[Data items]
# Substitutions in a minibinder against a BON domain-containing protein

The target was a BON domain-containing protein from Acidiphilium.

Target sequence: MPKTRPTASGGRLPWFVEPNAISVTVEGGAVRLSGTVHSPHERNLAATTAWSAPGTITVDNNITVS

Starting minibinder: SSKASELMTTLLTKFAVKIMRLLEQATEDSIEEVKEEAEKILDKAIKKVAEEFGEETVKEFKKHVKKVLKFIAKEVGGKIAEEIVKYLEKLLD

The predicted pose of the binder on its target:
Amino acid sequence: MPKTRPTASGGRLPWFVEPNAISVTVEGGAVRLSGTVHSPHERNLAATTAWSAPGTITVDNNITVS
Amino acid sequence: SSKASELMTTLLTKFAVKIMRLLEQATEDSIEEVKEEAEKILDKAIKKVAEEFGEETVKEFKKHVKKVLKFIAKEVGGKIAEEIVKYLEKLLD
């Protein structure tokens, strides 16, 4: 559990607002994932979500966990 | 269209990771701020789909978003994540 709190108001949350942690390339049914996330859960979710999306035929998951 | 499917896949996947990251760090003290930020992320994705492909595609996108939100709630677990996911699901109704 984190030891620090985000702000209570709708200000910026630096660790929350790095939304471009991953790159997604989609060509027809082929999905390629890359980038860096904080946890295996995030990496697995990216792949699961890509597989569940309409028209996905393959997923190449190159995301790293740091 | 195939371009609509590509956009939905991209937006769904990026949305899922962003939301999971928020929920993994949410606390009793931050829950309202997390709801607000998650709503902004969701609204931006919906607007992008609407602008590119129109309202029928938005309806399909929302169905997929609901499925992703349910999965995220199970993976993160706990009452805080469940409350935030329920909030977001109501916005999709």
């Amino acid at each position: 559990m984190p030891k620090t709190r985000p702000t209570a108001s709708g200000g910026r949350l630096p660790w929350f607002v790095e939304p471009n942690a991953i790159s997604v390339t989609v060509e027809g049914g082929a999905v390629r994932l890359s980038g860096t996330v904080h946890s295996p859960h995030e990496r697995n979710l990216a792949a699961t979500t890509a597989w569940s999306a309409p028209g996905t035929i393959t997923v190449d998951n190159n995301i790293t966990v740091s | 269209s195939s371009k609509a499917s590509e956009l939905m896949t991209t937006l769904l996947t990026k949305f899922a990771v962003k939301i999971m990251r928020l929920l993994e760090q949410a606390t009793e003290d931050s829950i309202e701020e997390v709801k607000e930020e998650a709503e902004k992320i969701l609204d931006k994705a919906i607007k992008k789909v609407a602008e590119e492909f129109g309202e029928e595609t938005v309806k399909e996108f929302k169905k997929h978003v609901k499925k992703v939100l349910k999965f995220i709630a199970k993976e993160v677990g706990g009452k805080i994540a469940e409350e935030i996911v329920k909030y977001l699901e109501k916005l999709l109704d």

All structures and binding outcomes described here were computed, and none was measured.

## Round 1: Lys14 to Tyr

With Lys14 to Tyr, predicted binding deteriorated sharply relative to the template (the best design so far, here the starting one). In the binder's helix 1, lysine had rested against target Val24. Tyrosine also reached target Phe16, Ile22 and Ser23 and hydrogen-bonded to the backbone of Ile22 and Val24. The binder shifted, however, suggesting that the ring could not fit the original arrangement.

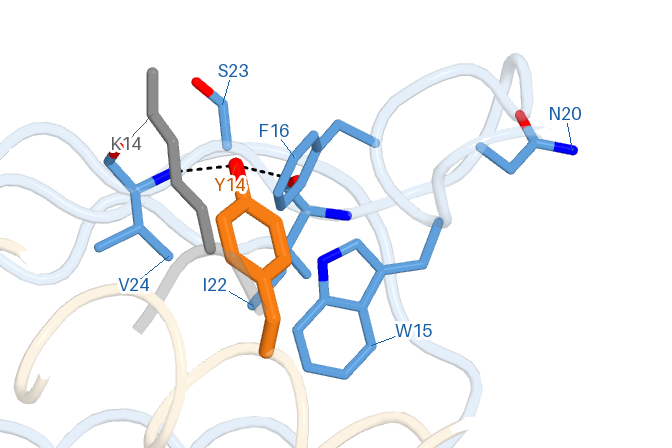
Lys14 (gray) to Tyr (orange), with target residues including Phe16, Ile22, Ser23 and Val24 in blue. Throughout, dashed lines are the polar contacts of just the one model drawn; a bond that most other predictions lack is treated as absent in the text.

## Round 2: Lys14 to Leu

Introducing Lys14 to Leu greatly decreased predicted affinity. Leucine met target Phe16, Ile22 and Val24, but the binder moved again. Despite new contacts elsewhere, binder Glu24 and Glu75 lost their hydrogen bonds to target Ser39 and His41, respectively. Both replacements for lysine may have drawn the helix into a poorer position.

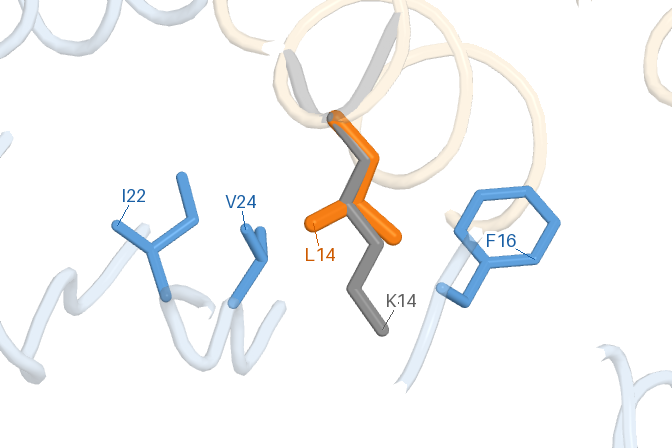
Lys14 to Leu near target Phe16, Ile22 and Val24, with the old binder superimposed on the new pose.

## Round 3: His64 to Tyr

--- Task instructions ---
Render all entries verbatim, excluding any pictures they hold.

--- Task response ---
# Substitutions in a minibinder against a BON domain-containing protein

The target was a BON domain-containing protein from Acidiphilium.

Target sequence: MPKTRPTASGGRLPWFVEPNAISVTVEGGAVRLSGTVHSPHERNLAATTAWSAPGTITVDNNITVS

Starting minibinder: SSKASELMTTLLTKFAVKIMRLLEQATEDSIEEVKEEAEKILDKAIKKVAEEFGEETVKEFKKHVKKVLKFIAKEVGGKIAEEIVKYLEKLLD

The predicted pose of the binder on its target:
Amino acid sequence: MPKTRPTASGGRLPWFVEPNAISVTVEGGAVRLSGTVHSPHERNLAATTAWSAPGTITVDNNITVS
Amino acid sequence: SSKASELMTTLLTKFAVKIMRLLEQATEDSIEEVKEEAEKILDKAIKKVAEEFGEETVKEFKKHVKKVLKFIAKEVGGKIAEEIVKYLEKLLD
């Protein structure tokens, strides 16, 4: 559990607002994932979500966990 | 269209990771701020789909978003994540 709190108001949350942690390339049914996330859960979710999306035929998951 | 499917896949996947990251760090003290930020992320994705492909595609996108939100709630677990996911699901109704 984190030891620090985000702000209570709708200000910026630096660790929350790095939304471009991953790159997604989609060509027809082929999905390629890359980038860096904080946890295996995030990496697995990216792949699961890509597989569940309409028209996905393959997923190449190159995301790293740091 | 195939371009609509590509956009939905991209937006769904990026949305899922962003939301999971928020929920993994949410606390009793931050829950309202997390709801607000998650709503902004969701609204931006919906607007992008609407602008590119129109309202029928938005309806399909929302169905997929609901499925992703349910999965995220199970993976993160706990009452805080469940409350935030329920909030977001109501916005999709």
């Amino acid at each position: 559990m984190p030891k620090t709190r985000p702000t209570a108001s709708g200000g910026r949350l630096p660790w929350f607002v790095e939304p471009n942690a991953i790159s997604v390339t989609v060509e027809g049914g082929a999905v390629r994932l890359s980038g860096t996330v904080h946890s295996p859960h995030e990496r697995n979710l990216a792949a699961t979500t890509a597989w569940s999306a309409p028209g996905t035929i393959t997923v190449d998951n190159n995301i790293t966990v740091s | 269209s195939s371009k609509a499917s590509e956009l939905m896949t991209t937006l769904l996947t990026k949305f899922a990771v962003k939301i999971m990251r928020l929920l993994e760090q949410a606390t009793e003290d931050s829950i309202e701020e997390v709801k607000e930020e998650a709503e902004k992320i969701l609204d931006k994705a919906i607007k992008k789909v609407a602008e590119e492909f129109g309202e029928e595609t938005v309806k399909e996108f929302k169905k997929h978003v609901k499925k992703v939100l349910k999965f995220i709630a199970k993976e993160v677990g706990g009452k805080i994540a469940e409350e935030i996911v329920k909030y977001l699901e109501k916005l999709l109704d």

All structures and binding outcomes described here were computed, and none was measured.

## Round 1: Lys14 to Tyr

With Lys14 to Tyr, predicted binding deteriorated sharply relative to the template (the best design so far, here the starting one). In the binder's helix 1, lysine had rested against target Val24. Tyrosine also reached target Phe16, Ile22 and Ser23 and hydrogen-bonded to the backbone of Ile22 and Val24. The binder shifted, however, suggesting that the ring could not fit the original arrangement.

Lys14 (gray) to Tyr (orange), with target residues including Phe16, Ile22, Ser23 and Val24 in blue. Throughout, dashed lines are the polar contacts of just the one model drawn; a bond that most other predictions lack is treated as absent in the text.

## Round 2: Lys14 to Leu

Introducing Lys14 to Leu greatly decreased predicted affinity. Leucine met target Phe16, Ile22 and Val24, but the binder moved again. Despite new contacts elsewhere, binder Glu24 and Glu75 lost their hydrogen bonds to target Ser39 and His41, respectively. Both replacements for lysine may have drawn the helix into a poorer position.

Lys14 to Leu near target Phe16, Ile22 and Val24, with the old binder superimposed on the new pose.

## Round 3: His64 to Tyr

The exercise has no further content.